Recapitulation: The people you meet in line. Barry, while waiting to pay his final respects to Gertrude Wilborough, and have her pay his final notice bill, strikes up a conversation with Hardy Wilborough, a disenchanted relative of the elder matron Wilborough. He has also learned that not a single soul in the hall, perhaps not even the minister, is there for any reason other than base avarice.
“So, what was she like?” Barry scratched his chest, trying further to engage Hardy. Open-ended, vague questions that he couldn’t answer himself. Sympathetic tones, laced with that underlying notion that it all came down to the pursuit of the almighty dollar here.
“Senile. Off. I’m sure she wasn’t always like that. She might have been playing with all of us. Sometimes, she was the sweetest woman.” Hardy’s eyes looked through Barry. Scared that somehow he’d become transparent in some fashion, he wiped his mouth.
“And the other times?”
Hardy started frowning. “I remember once, must’ve been eight or so. That was the summer I broke my leg. Never ridden a bike since, not even an exercise bike. We visited Great-Aunt Gertie that summer. This was when she still lived in
“She always got up first, around five in the morning, and she’d go into the kitchen, clatter around, knocking around pots and pans. I slept downstairs, and I couldn’t ever get any sleep. Don’t know why I didn’t sleep upstairs, it must’ve been the cast, that damn cast. She’d wake me up, and I’d go to the kitchen, and she’d make me some oatmeal.”
“That’s sweet.”
“I hate oatmeal.”
“Oh.” Embarrassed, Barry took a step backward when Hardy pointed. Closer now than ever before.
“She always made it lukewarm, because that was how she liked it. And she always included prunes because she needed them in her diet. I didn’t need the extra flow-through, but I always got it. Cold prune oatmeal at five in the morning. Sitting in darkness, because she didn’t want to waste the money when the sun would come up soon enough. That was why she clattered, it was all in the dark, and her night vision, well.
“It was Thursday I guess, after a few days of eating that cold mush in the dark. It slithered down your throat like a chopped up snake. All those chunks, that mush, that goo. She wouldn’t let me go without breakfast, but she also wouldn’t stop making noise. I tried lying there on the couch, but she just kept throwing and tossing the pots. I had to go into the kitchen and tell her to shut up, crutched in there, she ushered me to the dining room table, slopped a bowlful in front of me, took her seat.

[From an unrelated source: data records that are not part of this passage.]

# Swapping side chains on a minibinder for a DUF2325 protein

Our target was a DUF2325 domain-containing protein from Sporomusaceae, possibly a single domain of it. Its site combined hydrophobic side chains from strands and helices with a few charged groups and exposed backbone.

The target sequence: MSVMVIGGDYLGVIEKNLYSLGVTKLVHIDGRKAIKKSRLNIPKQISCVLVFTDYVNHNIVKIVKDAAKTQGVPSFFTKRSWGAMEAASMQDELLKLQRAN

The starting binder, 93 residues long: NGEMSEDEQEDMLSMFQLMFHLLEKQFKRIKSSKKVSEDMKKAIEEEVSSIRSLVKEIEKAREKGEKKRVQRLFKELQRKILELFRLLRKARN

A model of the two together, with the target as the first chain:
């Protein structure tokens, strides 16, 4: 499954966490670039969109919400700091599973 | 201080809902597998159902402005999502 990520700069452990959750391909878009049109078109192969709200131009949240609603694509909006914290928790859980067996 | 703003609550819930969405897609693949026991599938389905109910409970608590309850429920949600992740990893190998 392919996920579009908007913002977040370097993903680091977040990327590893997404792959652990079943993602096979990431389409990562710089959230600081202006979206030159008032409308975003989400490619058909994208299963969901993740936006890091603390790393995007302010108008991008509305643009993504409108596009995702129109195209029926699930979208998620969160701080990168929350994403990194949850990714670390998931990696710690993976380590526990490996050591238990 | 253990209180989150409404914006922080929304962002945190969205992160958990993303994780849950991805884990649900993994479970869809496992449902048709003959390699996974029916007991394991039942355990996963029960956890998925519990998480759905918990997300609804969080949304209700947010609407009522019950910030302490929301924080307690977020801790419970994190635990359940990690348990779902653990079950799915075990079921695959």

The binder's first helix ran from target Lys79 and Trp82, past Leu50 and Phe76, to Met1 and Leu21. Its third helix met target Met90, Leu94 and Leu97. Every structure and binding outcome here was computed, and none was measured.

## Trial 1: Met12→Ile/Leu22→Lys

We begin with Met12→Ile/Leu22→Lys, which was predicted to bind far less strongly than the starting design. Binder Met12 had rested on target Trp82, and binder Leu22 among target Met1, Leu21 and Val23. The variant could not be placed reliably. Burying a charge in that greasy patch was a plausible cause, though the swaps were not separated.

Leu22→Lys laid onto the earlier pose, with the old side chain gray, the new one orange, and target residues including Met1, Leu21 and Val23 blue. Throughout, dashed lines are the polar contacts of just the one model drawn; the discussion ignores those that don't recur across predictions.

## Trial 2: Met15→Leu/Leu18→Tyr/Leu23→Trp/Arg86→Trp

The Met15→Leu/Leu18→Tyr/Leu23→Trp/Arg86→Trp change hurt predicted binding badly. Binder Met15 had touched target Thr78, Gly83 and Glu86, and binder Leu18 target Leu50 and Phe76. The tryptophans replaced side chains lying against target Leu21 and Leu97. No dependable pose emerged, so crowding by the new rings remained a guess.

“I had enough of it. I just sat there in the dark, my arms folded. She asked me, ‘Aren’t you going to eat your oatmeal dear?’ I told her it was horrible. She told me that if I wanted to grow big and tall I needed to eat my oatmeal. I did what any kid would’ve done in that situation.”
“You ate it?”
“I threw it at her.”
“Ah.”
Hardy’s hands were grasped together, as if he were performing isometric exercises. Through the fabric of his suit, Barry could watch the muscles writhe like mice.
“It was the damn crutch. Before I could say anything, she caught me. She was real strong, real strong. I think it was that summer I got interested in weight lifting. Wasn’t ever going to let anyone grab me like that again. She clamped her hand over my mouth, grabbed me by the arm and twisted. ‘Big boys need their oatmeal,’ she said.
“Then she made me lick it off of her.”
“Excuse me?”
“Every last prune.”
“Why didn’t you scream?”
“She told me she’d break my arm. She would have. Grabbed me by the wrists, dangled me off the ground, and I had to lick it off her face and her nightgown.” Hardy licked his lips. “Her skin was like dried prunes, and she was cold. Too cold.”
Barry glanced at the open casket, wondering what that desiccated flesh must have felt like to an eight year old.
“I had to make myself vomit in the bathroom. My finger wouldn’t stay so I used a toothbrush. Then I realized it was hers and had to vomit again. I told my parents, and they joked it off. I respect now what they were doing. They wanted to ensure my future, and they came close, if it wasn’t for her giving everything to everyone.”